In the listing below, the lines starting with the line with "Y104K among target" and going on through the line with "User: What comes of H52V/R54P/E57D/G105Y?" are to be reproduced exactly, and only those.
--------------------------------------------------
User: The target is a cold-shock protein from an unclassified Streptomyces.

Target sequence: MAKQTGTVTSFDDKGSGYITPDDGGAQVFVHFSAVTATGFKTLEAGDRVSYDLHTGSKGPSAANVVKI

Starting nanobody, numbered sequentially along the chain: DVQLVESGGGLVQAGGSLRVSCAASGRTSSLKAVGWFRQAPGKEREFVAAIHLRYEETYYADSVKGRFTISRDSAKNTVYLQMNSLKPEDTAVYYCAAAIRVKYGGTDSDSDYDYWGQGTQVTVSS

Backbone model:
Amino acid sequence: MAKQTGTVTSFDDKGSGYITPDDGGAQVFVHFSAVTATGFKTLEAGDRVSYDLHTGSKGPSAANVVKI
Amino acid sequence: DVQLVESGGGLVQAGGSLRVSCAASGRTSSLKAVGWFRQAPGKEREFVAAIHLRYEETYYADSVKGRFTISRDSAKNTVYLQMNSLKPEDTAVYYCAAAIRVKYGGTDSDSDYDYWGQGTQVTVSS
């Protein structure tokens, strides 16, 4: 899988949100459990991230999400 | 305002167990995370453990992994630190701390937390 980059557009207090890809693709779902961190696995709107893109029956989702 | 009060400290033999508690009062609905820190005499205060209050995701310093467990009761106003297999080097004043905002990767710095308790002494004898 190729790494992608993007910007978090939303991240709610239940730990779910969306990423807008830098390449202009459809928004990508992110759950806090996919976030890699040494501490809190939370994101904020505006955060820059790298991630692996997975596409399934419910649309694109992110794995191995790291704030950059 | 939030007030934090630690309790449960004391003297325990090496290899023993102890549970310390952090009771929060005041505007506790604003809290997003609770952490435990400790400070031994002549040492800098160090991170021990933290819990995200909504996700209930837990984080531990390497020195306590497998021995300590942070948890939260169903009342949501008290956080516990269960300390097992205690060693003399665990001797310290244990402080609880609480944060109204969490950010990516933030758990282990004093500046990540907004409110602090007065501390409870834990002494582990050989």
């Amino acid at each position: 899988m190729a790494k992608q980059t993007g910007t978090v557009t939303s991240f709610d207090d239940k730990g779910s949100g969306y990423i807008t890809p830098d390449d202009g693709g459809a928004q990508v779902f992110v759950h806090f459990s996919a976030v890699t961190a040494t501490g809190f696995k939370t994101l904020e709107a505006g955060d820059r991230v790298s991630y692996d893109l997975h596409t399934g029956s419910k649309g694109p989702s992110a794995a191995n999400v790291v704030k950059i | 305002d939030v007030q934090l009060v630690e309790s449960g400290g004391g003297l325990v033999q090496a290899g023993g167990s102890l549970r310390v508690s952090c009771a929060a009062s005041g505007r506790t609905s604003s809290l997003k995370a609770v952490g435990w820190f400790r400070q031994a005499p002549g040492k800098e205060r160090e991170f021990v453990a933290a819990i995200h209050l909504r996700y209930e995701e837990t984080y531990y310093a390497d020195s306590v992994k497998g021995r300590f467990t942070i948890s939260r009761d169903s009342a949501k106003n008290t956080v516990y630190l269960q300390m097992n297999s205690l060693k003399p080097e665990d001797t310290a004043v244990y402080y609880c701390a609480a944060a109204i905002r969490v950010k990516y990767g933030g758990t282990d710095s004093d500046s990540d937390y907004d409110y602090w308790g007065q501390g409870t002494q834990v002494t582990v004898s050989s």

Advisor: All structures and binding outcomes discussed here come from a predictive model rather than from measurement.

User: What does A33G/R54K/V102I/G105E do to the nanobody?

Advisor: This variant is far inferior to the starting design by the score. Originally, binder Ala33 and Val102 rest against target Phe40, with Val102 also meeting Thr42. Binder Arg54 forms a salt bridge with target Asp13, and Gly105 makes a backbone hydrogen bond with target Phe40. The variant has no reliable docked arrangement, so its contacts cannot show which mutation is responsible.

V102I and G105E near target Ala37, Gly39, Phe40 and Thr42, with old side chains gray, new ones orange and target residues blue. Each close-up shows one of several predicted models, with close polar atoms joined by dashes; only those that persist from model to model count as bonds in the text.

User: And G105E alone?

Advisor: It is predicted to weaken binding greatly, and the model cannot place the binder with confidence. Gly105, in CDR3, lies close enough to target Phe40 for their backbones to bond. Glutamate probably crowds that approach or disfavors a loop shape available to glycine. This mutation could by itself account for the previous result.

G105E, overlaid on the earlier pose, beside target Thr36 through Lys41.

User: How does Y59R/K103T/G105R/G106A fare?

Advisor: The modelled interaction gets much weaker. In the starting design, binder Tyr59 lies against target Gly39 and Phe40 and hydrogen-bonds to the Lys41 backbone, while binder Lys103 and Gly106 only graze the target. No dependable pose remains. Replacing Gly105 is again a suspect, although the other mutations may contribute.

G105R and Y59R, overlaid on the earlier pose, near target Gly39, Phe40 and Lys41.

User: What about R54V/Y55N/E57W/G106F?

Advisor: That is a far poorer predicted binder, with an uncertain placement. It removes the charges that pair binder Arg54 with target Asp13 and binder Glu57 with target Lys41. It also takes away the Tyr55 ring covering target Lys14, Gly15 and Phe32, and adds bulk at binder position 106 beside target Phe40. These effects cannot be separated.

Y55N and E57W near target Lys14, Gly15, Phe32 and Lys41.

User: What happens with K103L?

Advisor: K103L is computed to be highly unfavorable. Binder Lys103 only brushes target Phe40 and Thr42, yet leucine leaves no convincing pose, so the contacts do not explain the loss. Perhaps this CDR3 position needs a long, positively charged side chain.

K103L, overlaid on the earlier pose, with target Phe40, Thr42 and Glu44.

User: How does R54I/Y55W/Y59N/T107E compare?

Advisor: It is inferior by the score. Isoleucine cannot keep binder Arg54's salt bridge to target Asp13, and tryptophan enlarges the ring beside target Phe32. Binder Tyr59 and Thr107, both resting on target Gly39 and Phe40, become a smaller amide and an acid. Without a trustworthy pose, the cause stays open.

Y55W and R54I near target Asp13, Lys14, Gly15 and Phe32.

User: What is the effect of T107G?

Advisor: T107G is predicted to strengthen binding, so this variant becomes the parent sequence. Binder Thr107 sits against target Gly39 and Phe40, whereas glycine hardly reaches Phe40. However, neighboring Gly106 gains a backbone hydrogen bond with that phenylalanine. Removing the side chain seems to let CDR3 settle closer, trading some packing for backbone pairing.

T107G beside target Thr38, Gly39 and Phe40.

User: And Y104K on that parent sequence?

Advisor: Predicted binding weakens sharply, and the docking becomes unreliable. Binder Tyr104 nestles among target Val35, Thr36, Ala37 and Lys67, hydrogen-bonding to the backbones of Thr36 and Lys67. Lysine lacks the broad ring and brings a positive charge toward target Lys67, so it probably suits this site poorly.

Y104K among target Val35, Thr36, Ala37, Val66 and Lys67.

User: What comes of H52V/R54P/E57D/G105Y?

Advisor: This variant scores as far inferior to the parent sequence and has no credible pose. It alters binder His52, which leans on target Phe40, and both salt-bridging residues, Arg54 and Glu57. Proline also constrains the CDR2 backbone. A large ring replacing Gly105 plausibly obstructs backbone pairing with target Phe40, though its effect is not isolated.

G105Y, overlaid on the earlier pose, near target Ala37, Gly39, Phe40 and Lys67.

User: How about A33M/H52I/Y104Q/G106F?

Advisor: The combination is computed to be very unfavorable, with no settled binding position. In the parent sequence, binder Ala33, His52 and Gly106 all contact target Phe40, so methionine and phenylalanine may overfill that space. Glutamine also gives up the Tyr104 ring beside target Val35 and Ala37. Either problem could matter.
--------------------------------------------------
→ **TASK RESPONSE**:
Y104K among target Val35, Thr36, Ala37, Val66 and Lys67.

User: What comes of H52V/R54P/E57D/G105Y?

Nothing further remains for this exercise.